Se tendió sobre la tumbona mirando hacia la cámara.
Ella no se veía aún, pero la imagen que mostraba la pantallita LCD era de un
profundo pánico. Tenía miedo.
***
—…ahora vas a mirar ese espejo y decirme todo lo
que ves.
Caer en trance y encontrar su vida anterior fue muy
fácil, como pensaría más adelante, lo difícil fue comprender algunas imágenes
iniciales.
“Morí en la indigencia y loco —concluía aquella vida previa—. Nunca nadie me juzgó por el crimen cometido
en la persona de mi esposa. Los hombres de aquellas épocas, apoyados por la
religión, avalaban la muerte de la mujer, por manos de su marido, cuando eran
encontradas cometiendo adulterio. Yo la había asesinado, pero nunca me pude
arrancar el amor profundo que por ella sentía.”
Esta vida, y ella lo recordaba aún muy bien, había
sido un destello fugaz cuando en 1971, intentara cortarse las venas. En ella
era un hombre hindú que después de descubrir y asesinar a su esposa adultera
había vagado durante todo el resto de su vida por los más desoladores parajes
de su tierra y de su alma hasta encontrar la muerte presa de la locura y del
hambre.

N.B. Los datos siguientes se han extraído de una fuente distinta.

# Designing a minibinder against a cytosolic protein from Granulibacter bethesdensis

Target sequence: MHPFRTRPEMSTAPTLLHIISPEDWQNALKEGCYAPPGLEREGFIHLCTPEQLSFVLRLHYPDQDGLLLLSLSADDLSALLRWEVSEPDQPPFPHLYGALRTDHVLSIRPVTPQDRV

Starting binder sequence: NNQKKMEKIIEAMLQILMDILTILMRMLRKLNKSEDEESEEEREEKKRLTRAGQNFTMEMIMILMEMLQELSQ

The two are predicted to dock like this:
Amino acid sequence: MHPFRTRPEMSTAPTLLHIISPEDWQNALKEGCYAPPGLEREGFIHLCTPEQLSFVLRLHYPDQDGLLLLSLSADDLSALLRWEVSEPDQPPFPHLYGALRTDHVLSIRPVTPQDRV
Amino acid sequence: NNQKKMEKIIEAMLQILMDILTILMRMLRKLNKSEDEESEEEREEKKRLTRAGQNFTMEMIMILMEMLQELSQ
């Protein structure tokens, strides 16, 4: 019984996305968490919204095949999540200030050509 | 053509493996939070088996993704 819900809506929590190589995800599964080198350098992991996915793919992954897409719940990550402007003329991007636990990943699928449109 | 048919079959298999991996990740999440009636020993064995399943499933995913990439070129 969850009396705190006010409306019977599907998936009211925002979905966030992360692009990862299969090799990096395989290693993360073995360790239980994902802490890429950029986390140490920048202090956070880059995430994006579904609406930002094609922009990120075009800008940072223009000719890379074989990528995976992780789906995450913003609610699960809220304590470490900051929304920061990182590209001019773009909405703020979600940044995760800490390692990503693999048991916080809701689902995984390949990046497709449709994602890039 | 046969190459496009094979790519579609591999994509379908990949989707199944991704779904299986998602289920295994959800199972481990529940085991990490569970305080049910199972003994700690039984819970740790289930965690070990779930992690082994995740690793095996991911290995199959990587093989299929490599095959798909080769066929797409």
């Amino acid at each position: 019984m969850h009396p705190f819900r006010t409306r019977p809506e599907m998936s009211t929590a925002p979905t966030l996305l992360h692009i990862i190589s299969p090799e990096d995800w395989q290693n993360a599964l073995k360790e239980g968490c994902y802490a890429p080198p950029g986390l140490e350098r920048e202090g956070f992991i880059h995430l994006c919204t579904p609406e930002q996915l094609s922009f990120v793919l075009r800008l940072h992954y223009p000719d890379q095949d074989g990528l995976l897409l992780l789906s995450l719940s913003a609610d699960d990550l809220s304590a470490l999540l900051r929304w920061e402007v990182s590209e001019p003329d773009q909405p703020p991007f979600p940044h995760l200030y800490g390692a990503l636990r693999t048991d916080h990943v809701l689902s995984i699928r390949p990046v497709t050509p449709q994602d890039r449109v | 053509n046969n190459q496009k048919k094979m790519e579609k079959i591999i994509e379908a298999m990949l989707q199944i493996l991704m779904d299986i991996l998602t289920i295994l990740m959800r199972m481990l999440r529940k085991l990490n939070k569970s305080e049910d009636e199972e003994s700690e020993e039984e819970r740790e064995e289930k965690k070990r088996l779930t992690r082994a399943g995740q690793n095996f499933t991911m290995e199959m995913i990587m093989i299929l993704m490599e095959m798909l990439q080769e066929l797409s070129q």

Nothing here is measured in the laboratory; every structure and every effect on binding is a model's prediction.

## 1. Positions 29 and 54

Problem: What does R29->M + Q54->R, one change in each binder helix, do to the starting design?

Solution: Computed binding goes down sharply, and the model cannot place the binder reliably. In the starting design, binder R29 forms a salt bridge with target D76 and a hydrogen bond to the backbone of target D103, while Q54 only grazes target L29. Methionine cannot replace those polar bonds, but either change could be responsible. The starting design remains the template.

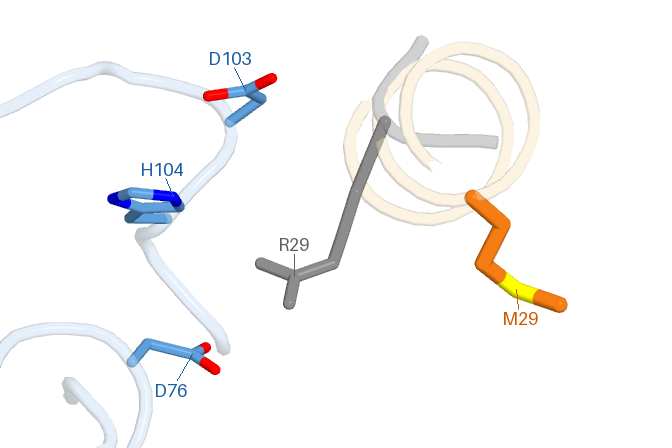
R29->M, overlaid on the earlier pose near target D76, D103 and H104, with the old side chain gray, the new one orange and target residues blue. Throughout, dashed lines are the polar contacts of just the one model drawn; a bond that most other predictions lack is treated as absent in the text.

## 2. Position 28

En dicha reencarnación, en el momento de la muerte, había visto el
rostro de Krishna mirándolo con ojos acusadores. Según él, su dios, nunca le
había perdonado.
Viajando más atrás, una vida antes de aquella vida,
su existencia había transcurrido en medio del caluroso desierto del África
central. No recordaba el país, pero poco importaba. Había muerto siendo apenas
una niña. Un grupo de guerreros de otra tribu arrasaba su aldea y después de
violar a su madre, ante sus propios ojos, ella misma era víctima de tal acción
por parte de varios hombres. Moría degollada por un puñal. Esta vida había sido
muy breve.
Todo iba quedando guardado en la cámara filmadora.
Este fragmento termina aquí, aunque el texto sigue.